The action comes about a week after Kuala Lumpur filed a similar complaint against Vietnam.
Iman Muttaqin Yusof
2024.11.14
Kuala Lumpur
Malaysia protests new Philippine maritime laws for South China Sea encroachment An Eastern Sabah Security Command boat patrols in the waters near Semporna in Sabah, Malaysia, July 11, 2024.
Eastern Sabah Security Command

Malaysia said it is protesting two new Philippine maritime laws that it contends encroach on its South China Sea boundaries, in a move that comes amid heightened regional tension over Beijing’s increasing assertiveness about its expansive claims.

In October, Malaysia lodged a similar complaint against Vietnam about Hanoi’s expansion on a South China Sea reef both countries claim, Reuters news agency reported last week.

One security analyst said that despite regional tension, there is little risk of confrontation between Malaysia and the Philippines, or Vietnam, while a regional observer said that Manila and Hanoi were the transgressors in both cases.

Malaysian Deputy Foreign Minister Mohamad Alamin told his country’s parliament on Thursday that the new Philippine laws encroach on Malaysia’s oil-rich state of Sabah, which borders the South China Sea.

“We’ve finalized and reviewed key issues in our protest note, which we’ll send today [Thursday] to affirm our commitment to protecting Sabah’s sovereignty and rights,” Alamin said, referring to the state that is claimed by both Malaysia and the Philippines.

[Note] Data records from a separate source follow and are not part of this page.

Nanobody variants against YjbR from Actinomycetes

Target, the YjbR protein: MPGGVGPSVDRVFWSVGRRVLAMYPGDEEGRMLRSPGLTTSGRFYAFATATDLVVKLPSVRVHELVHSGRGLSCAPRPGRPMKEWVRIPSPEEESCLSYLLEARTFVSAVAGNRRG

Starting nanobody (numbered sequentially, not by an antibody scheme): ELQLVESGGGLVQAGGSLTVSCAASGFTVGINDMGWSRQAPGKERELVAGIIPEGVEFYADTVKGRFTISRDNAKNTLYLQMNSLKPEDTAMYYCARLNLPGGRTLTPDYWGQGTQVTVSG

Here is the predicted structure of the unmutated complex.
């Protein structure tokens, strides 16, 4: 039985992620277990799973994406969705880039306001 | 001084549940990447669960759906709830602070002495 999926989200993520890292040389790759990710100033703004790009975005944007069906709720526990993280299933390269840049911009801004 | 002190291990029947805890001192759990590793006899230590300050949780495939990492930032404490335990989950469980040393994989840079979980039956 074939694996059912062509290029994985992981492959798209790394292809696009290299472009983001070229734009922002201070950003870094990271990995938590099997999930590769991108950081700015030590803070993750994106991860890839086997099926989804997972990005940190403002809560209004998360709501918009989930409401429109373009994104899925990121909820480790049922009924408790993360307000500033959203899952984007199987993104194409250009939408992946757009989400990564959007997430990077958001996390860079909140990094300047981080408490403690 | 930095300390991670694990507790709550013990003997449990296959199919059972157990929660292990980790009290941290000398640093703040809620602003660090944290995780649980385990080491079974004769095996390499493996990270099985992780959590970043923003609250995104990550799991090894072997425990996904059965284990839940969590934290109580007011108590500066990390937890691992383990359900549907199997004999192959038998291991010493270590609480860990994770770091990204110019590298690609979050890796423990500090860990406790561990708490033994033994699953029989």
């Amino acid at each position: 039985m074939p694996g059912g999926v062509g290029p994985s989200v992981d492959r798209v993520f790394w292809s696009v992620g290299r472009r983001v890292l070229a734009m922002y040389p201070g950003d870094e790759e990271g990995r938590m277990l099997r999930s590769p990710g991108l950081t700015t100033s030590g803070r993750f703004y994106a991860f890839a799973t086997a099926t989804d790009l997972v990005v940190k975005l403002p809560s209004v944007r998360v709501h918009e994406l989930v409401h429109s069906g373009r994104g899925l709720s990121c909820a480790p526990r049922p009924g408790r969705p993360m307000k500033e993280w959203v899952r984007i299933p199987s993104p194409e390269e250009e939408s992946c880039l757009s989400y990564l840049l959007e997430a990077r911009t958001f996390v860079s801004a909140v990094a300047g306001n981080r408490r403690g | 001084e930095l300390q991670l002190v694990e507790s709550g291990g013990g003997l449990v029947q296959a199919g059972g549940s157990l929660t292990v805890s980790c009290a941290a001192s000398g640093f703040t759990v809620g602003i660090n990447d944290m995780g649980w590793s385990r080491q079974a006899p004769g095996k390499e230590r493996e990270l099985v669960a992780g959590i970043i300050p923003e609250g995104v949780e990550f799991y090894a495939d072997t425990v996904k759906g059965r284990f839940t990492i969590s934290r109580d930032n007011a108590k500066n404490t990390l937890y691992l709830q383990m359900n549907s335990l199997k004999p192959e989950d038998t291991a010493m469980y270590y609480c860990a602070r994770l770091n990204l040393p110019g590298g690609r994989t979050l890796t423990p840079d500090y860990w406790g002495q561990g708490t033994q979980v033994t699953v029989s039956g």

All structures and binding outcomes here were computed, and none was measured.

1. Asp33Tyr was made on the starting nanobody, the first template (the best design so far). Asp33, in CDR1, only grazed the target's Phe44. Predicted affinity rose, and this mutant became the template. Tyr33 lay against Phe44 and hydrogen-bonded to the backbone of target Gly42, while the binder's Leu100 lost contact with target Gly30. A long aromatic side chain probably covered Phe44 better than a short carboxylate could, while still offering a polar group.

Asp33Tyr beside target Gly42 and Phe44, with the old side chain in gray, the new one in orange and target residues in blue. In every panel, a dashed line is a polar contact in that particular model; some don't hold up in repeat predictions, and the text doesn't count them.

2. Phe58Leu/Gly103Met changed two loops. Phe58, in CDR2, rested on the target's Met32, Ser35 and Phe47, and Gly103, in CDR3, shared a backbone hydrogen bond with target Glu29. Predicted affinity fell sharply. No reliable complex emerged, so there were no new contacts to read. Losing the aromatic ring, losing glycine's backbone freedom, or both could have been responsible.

Manila on Nov. 8 enacted the Philippine Maritime Zones Act and Archipelagic Sea Lanes Act, which Alamin said extend into Malaysia’s boundaries mapped out in 1979, which Kuala Lumpur regards as internationally recognized. 

The Philippines had said the laws were intended to declare Manila’s maritime claims in accordance with the United Nations Convention on the Law of the Sea (UNCLOS) and restrict foreign ships and aircraft to designated lanes. 

Philippine officials did not immediately respond to Alamin’s comments.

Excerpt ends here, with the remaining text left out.